Я хочу рассказать один из самых удивительных фактов не только потому, что он относится к Ламберу, но еще и потому, что этот факт решил его научную судьбу. Согласно обычным правилам коллежей, воскресенье и четверг были днями отдыха; но церковные службы, на которых мы обязаны были присутствовать, так заполняли воскресенья, что мы считали четверг нашим единственным праздничным днем.
Прослушав мессу, мы могли располагать временем для долгих прогулок по полям, в окрестностях Вандома. Замок Рошамбо был излюбленнейшим местом для наших экскурсий, может быть, потому, что находился далеко.

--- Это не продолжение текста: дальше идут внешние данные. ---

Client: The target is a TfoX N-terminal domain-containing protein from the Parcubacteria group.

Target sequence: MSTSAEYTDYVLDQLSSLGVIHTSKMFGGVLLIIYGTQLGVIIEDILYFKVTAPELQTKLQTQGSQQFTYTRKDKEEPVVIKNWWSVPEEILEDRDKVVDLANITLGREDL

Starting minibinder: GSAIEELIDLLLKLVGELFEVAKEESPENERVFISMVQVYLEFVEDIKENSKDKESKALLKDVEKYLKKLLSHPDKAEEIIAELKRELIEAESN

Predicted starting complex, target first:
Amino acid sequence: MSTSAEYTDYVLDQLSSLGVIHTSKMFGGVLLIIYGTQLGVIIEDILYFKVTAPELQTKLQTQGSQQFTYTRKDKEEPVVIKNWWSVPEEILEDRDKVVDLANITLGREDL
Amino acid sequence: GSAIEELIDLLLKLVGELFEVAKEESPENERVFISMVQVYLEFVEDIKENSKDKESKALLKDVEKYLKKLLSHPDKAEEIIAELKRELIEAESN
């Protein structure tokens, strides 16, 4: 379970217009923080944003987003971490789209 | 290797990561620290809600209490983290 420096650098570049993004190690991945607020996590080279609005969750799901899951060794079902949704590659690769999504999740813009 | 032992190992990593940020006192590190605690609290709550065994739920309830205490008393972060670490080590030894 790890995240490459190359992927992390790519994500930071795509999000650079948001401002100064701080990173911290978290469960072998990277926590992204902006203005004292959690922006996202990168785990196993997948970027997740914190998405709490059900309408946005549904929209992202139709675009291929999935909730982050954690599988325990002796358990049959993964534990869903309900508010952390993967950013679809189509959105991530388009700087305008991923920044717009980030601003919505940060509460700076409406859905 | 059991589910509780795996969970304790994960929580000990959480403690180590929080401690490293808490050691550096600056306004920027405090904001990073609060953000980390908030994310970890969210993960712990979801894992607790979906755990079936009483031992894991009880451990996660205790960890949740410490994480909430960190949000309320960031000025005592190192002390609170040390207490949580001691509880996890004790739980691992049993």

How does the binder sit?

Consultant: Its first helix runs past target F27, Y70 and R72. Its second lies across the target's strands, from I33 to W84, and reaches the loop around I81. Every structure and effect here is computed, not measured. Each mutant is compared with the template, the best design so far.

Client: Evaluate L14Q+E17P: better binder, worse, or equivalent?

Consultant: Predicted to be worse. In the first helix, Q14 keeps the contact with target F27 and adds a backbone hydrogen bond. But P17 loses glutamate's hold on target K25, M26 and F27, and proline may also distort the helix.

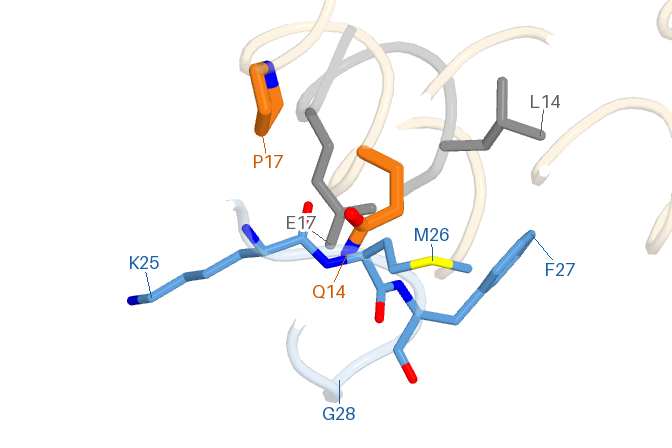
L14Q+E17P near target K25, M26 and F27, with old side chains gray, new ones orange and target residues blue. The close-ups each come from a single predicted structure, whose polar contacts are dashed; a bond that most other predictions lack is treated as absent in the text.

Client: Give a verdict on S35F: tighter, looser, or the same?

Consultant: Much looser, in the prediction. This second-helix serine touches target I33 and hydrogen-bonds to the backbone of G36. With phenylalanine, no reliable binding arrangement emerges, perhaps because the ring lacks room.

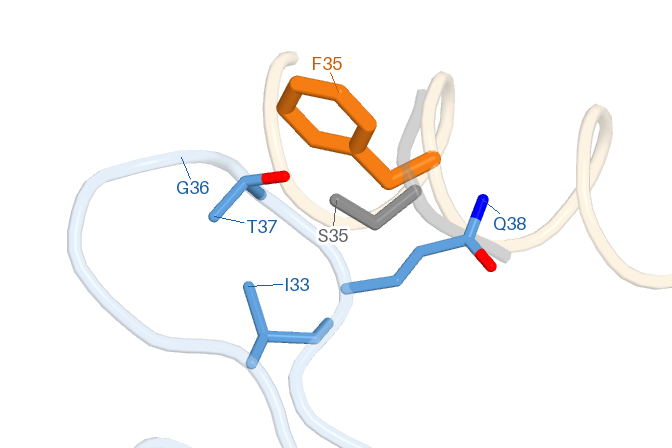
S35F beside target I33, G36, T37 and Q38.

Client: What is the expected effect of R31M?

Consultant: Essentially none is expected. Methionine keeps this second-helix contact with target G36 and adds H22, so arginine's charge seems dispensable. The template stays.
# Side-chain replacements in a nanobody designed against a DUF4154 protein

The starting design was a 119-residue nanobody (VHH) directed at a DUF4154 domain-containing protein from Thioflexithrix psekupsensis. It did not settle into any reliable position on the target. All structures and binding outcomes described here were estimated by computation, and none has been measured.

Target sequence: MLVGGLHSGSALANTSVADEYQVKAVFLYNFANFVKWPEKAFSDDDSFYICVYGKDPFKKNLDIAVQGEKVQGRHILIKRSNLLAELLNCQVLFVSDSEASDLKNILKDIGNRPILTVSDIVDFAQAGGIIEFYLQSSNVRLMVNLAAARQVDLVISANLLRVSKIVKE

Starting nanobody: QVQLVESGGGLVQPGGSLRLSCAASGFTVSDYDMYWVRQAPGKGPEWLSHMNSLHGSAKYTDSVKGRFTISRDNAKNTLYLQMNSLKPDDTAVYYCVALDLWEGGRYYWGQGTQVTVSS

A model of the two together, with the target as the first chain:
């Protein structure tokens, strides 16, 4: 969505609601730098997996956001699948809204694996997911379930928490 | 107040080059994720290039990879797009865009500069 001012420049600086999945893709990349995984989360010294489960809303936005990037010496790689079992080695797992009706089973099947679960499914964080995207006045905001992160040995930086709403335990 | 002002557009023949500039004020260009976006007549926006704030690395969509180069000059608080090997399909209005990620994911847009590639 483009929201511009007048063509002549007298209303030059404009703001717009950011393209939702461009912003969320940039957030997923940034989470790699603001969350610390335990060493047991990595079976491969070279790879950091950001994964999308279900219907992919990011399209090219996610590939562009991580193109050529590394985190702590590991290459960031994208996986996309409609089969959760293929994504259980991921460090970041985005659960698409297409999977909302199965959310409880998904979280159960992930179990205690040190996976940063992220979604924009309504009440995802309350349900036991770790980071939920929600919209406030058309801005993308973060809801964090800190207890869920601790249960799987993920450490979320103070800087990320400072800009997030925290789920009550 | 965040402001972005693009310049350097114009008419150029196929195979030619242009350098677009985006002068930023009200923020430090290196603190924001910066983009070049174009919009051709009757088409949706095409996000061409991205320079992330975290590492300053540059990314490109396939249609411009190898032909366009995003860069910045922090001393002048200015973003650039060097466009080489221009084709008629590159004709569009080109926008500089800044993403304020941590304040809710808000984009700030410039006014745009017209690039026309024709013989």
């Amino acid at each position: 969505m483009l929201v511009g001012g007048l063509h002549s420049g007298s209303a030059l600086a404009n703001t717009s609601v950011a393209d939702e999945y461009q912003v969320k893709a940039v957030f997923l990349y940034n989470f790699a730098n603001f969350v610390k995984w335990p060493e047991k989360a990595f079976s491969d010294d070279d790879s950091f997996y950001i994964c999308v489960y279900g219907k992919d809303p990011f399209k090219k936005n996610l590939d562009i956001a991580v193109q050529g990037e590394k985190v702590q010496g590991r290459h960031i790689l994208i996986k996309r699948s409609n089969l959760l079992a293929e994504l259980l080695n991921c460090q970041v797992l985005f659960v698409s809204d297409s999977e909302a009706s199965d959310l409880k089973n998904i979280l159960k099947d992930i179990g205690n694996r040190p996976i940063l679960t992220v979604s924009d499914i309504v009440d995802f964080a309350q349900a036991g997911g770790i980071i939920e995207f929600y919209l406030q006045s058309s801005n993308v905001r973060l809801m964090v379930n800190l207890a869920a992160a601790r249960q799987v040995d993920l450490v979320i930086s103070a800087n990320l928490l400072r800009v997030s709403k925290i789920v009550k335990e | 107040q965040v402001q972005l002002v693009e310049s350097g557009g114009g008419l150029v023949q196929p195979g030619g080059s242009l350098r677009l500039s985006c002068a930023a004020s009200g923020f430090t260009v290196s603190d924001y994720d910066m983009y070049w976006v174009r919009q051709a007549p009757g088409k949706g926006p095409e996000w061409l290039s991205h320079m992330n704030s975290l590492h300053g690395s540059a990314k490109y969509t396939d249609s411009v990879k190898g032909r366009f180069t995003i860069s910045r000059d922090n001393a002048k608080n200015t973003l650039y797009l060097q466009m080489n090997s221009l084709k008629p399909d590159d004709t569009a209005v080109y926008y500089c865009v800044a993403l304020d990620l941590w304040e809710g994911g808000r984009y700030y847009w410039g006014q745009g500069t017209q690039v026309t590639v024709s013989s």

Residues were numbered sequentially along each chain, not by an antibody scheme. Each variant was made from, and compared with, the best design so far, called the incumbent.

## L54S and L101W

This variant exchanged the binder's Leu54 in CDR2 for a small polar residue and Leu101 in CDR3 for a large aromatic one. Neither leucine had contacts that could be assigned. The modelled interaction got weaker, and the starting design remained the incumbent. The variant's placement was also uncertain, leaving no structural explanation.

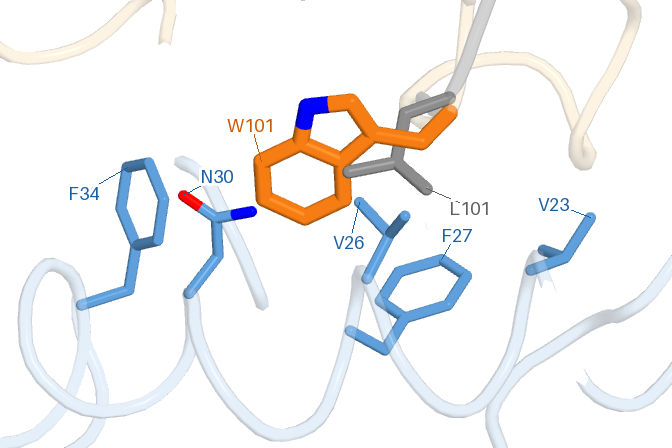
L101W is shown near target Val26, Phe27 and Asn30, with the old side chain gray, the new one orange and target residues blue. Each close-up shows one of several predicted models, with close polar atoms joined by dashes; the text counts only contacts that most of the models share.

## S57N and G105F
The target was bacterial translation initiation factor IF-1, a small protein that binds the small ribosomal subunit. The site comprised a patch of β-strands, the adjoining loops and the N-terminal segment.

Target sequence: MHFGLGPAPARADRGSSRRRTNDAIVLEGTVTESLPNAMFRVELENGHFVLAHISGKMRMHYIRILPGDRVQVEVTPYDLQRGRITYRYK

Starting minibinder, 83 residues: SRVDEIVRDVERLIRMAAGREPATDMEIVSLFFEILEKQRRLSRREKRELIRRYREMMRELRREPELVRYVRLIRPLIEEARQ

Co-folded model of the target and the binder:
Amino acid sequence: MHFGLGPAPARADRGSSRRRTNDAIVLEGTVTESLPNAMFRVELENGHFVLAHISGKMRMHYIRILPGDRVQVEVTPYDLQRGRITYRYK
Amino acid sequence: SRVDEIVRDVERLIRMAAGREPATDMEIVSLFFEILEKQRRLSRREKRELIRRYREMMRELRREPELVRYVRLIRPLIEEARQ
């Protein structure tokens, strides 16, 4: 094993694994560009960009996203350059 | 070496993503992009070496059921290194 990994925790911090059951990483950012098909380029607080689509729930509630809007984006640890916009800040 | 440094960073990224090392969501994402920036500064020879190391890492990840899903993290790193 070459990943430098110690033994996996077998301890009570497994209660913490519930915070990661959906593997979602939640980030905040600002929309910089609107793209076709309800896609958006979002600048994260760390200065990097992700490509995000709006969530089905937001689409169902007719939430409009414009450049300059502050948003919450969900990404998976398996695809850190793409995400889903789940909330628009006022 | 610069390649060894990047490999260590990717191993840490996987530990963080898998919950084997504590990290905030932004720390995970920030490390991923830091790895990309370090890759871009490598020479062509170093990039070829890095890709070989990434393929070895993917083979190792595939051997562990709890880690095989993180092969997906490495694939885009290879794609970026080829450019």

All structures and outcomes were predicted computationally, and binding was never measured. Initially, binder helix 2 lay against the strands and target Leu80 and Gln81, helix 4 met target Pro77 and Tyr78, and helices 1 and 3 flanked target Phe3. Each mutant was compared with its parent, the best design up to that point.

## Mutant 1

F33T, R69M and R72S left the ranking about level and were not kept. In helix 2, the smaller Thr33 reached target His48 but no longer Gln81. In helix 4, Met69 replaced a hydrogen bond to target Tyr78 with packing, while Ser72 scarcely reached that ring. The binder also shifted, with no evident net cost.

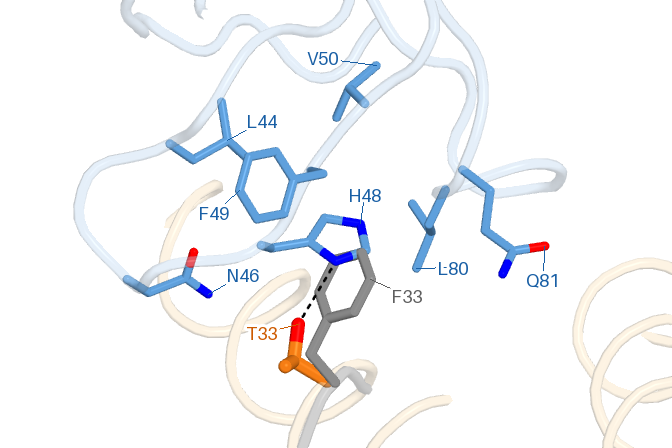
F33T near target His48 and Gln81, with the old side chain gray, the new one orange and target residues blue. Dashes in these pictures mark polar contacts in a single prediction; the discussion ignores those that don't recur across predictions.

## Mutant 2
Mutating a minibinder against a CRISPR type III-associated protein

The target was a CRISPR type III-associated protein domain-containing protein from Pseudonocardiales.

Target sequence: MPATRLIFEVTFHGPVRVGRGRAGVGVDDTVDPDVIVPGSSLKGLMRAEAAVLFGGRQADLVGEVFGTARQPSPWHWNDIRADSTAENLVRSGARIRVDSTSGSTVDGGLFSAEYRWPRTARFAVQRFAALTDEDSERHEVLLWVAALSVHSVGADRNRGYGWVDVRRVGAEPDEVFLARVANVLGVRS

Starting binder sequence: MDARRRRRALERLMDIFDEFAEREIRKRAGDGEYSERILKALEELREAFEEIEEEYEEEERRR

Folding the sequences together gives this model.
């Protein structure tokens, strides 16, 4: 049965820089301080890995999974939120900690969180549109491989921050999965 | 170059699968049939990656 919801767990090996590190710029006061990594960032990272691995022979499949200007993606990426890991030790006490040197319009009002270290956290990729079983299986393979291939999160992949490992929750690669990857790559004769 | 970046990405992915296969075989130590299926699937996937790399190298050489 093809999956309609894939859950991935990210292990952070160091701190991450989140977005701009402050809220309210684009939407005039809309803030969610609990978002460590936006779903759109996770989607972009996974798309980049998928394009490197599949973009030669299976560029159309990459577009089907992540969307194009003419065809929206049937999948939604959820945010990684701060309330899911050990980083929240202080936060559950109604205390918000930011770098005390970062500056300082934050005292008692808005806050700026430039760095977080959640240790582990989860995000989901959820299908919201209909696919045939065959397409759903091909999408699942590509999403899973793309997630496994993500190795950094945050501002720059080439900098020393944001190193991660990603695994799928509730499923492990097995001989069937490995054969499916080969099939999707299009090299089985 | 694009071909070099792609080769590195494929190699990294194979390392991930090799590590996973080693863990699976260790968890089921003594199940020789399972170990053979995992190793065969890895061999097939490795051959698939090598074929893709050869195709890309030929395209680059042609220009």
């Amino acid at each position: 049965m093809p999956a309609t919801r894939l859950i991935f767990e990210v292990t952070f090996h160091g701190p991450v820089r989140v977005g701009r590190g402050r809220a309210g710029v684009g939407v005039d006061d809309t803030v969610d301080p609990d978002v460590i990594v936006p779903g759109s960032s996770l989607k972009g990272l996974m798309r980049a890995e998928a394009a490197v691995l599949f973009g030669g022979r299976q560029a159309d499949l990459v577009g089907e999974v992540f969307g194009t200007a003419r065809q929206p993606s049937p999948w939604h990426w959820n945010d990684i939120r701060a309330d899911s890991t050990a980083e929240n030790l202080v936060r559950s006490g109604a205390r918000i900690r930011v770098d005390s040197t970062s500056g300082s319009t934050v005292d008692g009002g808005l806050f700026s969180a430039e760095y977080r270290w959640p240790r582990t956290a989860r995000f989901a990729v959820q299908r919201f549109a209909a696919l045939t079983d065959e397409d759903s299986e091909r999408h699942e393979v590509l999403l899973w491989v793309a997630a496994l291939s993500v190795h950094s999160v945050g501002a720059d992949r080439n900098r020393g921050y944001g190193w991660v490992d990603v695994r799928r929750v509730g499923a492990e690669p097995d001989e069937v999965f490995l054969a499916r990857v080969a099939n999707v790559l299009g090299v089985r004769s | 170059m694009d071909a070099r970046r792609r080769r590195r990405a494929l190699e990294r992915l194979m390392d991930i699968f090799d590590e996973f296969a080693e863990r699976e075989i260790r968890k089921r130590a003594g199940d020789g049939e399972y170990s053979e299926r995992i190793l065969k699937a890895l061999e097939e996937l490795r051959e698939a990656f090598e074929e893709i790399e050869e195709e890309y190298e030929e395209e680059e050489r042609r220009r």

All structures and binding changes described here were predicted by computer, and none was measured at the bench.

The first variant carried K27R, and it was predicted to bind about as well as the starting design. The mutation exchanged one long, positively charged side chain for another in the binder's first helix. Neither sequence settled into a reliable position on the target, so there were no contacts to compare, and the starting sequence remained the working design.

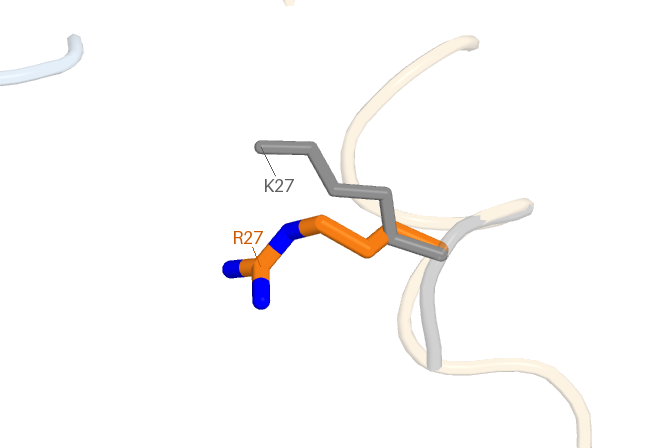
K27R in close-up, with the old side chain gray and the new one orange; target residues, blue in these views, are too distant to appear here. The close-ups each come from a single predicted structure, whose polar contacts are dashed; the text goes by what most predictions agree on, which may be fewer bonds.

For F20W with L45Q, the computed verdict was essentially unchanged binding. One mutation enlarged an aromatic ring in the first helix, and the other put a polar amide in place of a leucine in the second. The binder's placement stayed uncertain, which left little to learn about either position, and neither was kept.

Младшие редко совершали такую утомительную прогулку; все же учителя раз или два в год предлагали нам поход в Рошамбо в качестве награды. В 1812 году, весной, мы должны были пойти туда в первый раз. Желание видеть знаменитый замок Рошамбо, хозяин которого давал иногда ученикам молока, заставило всех нас вести себя примерно. Итак, ничто не помешало прогулке. Ни я, ни Ламбер не знали долины Луара, где было построено это здание. Поэтому и его и мое воображение было еще накануне весьма возбуждено предстоящей прогулкой, которой обычно радовались в коллеже. Мы говорили о ней весь вечер и собирались истратить на фрукты и молочные продукты деньги, которые нам удавалось приберечь вопреки вандомским законам. На другой день после обеда, в половине первого, мы отправились, получив по кубическому куску хлеба, предназначавшемуся для полдника. Потом легкие, как ласточки, мы шли толпой к знаменитому замку с таким пылом, что долго не чувствовали усталости. Когда мы взобрались на холм, откуда можно было любоваться замком, расположенным на середине склона, и извилистой долиной, где сверкала река, извиваясь, как змея, по красиво закругленной лужайке, и изумительным пейзажем, исполненным невыразимого очарования, одним из тех, с которыми связываются яркие воспоминания юности или любви и которые позже не следует пытаться увидеть снова, Луи Ламбер сказал мне:
- Но я видел все это сегодня ночью во сне!